时光如水, 日子悠闲时过得特别快, 好似一眨眼间, 就到了幽幻寒萝成熟的日子。
初元收了法器院子, 和徐清钰守在山崖之下。
一直守着幽幻寒萝的大蛇此时愈发警惕,盯着初元和徐清钰不断嘶嘶蛇信。
初元微微放出气息,又扔给它几样珍果与灵植。
这些珍果与灵植的价值虽然比不上幽幻寒萝,但对于大蛇来说, 却比幽幻寒萝更合适。
大蛇犹豫片刻,叼着这些珍果与灵植游走山壁,离开了。
大蛇离开后,初元张开剑域,杜绝其余妖兽前来抢夺的可能。
她视线落到幽幻寒萝上, 幽幻寒萝倒悬山壁,犹如蟠龙盘踞, 蟠龙中央,幽蓝色的花苞俏生生挺立着。
新月初生, 星辰遍布,轻纱似的月光与星辉落到寒萝上,半透明寒萝藤蔓, 闪烁着点点星辉,仿若落到河中的月光被漾波搅碎, 散成一池碎银。
碎银似的星光在藤蔓中闪烁片刻,便自发融合凝成一股,像是电子逆流凝成电, 顺着花杆输入花苞中。
花苞尖端白痕颤动了下,随后花瓣缓缓往后绽开。
花瓣绽开的瞬间,好似千万朵花瓣同时生出,次第展开时,犹如万重叠浪,千堆雪落,壮丽而奇瑰。
不过也只一刹那,千万朵重瓣的画面消失不见,只七八瓣幽蓝花瓣往后仰着,露出里边浅蓝色仿若丝絮簇聚的花蕊。
之后花瓣花蕊极快地掉落,花蕊花瓣掉落的同时,下边半透明藤蔓也凋零成粉,随后,一颗幽蓝色的冰棱状的果子凭空出现。
它漂浮在空中,绽放着幽蓝色的光芒,正吞吐着天上星辉与月光。
初元伸手一抓,幽蓝果子被她虚虚抓在掌心。
她转头望向徐清钰,道:“张嘴。

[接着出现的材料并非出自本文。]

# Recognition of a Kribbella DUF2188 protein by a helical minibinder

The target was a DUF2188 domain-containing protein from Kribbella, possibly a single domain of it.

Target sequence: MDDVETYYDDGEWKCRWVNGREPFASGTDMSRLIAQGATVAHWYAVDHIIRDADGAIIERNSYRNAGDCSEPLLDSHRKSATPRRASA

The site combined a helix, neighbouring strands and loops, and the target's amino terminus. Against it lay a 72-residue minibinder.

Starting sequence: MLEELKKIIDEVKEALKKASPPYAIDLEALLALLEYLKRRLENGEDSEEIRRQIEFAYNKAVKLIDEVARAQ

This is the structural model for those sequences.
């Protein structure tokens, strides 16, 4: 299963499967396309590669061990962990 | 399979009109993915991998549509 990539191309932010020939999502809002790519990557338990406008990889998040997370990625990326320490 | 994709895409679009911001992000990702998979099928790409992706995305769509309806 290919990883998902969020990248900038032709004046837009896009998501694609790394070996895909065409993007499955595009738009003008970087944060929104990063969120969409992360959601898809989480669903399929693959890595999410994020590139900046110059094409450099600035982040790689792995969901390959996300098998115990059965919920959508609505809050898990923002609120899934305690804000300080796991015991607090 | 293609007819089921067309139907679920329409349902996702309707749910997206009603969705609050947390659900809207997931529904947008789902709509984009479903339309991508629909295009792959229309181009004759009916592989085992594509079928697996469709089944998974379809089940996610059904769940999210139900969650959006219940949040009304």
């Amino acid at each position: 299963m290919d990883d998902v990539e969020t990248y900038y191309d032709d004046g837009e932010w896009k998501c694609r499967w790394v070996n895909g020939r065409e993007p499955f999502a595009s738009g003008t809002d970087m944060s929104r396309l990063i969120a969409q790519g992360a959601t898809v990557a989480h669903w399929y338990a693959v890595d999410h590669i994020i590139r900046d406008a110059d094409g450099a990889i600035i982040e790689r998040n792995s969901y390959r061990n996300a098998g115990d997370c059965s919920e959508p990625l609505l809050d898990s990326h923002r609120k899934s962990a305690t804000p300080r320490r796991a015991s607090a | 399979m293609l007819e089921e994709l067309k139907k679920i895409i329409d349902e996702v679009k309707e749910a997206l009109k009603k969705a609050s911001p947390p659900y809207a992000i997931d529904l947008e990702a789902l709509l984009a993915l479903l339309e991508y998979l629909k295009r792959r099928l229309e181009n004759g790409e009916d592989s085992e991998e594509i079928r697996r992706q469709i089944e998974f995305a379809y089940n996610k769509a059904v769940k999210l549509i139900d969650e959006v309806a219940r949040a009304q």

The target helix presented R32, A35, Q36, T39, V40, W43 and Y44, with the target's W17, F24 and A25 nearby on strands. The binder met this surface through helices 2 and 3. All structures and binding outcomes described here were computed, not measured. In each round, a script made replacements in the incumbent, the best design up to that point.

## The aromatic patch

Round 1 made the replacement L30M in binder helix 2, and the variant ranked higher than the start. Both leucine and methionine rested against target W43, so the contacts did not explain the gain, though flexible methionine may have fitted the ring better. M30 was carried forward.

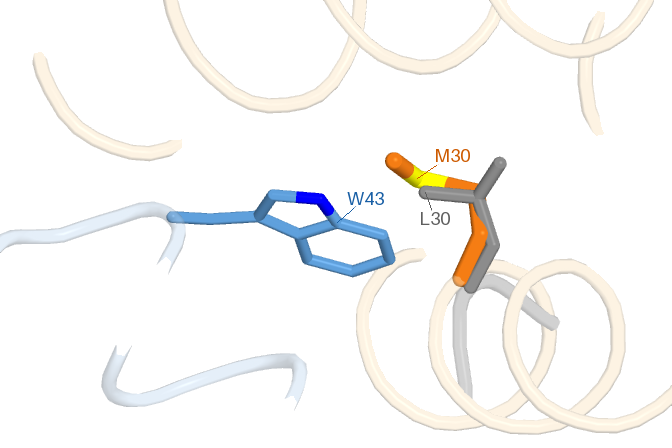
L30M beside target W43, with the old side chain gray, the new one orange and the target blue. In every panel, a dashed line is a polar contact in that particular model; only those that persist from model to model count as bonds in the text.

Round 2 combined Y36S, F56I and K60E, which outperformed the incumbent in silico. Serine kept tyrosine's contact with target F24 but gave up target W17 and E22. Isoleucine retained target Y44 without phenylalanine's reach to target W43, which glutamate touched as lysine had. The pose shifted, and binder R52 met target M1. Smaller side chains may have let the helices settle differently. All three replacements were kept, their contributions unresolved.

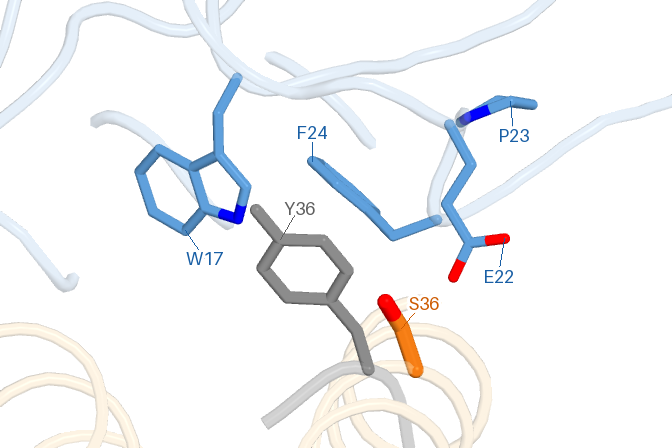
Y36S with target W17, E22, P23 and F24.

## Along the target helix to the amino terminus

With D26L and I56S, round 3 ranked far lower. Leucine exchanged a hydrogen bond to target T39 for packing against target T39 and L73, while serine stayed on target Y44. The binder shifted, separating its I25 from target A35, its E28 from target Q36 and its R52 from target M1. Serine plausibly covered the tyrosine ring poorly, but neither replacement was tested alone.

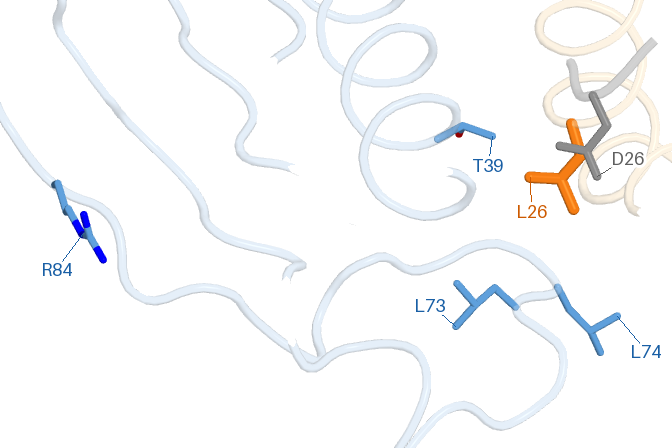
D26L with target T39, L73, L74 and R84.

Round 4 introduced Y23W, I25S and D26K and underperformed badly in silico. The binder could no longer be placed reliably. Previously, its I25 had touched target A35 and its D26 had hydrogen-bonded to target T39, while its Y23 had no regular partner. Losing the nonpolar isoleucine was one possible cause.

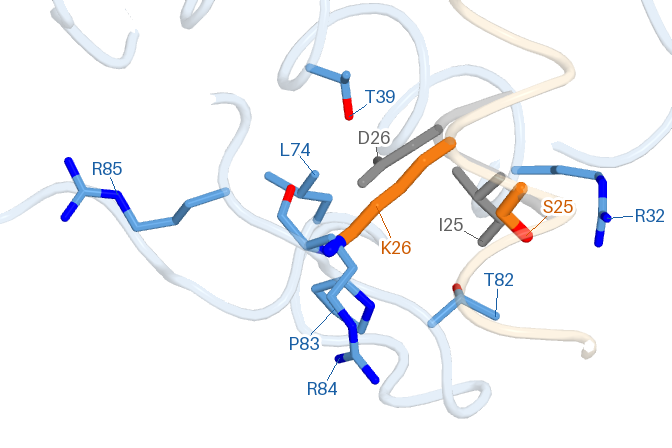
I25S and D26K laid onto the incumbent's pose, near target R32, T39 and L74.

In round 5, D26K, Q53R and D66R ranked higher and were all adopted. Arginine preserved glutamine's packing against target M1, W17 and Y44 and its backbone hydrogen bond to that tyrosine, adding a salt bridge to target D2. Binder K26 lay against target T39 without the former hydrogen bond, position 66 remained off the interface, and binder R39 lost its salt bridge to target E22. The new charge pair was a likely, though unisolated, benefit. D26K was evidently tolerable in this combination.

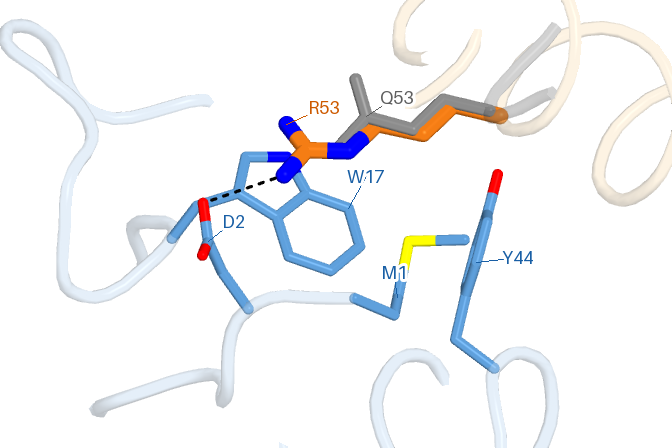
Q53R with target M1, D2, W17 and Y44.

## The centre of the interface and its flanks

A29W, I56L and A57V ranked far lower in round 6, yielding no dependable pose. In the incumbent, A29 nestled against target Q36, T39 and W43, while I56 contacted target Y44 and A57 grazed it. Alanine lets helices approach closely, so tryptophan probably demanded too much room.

”
徐清钰下意识地听话,冰棱棱的果子进入嘴里,立马化作一股冰流冲向头顶,并迅速渗入识海,随后这股冰凉感消失不见。
初元收回剑域,道:“你可以吃灵华真参了。吃完后,你修为会达到渡劫。前面八十道雷劫与之前别无差别,唯有最后一道不同。你放开心神,任这道雷劫击中识海,如此便可以九劫共渡。”
旁的渡劫修士在渡劫时,会尽力避免最后一道雷击中识海,这样,他便可控制什么时候开始渡第一道劫。
如此,在最后期限前,他可以选个时间,慢慢渡。
不过这有一个不好便是,下一关劫难来时,他无法预知,更无法控制,就算是他想提前渡,也没有法子。
而九劫共渡,则是进阶渡劫起,一劫一劫自发渡,像是闯关一样,过了一关自动进入下一关。
大大缩短渡劫时间。
“是。”徐清钰盘腿坐下,从储物戒里取出灵华真参,一口吞食。
灵华真参入腹瞬间,一股浩瀚无边的灵气凭空生出,好似泄闸的洪水,推着徐清钰修为一路高歌猛进,不断往前冲。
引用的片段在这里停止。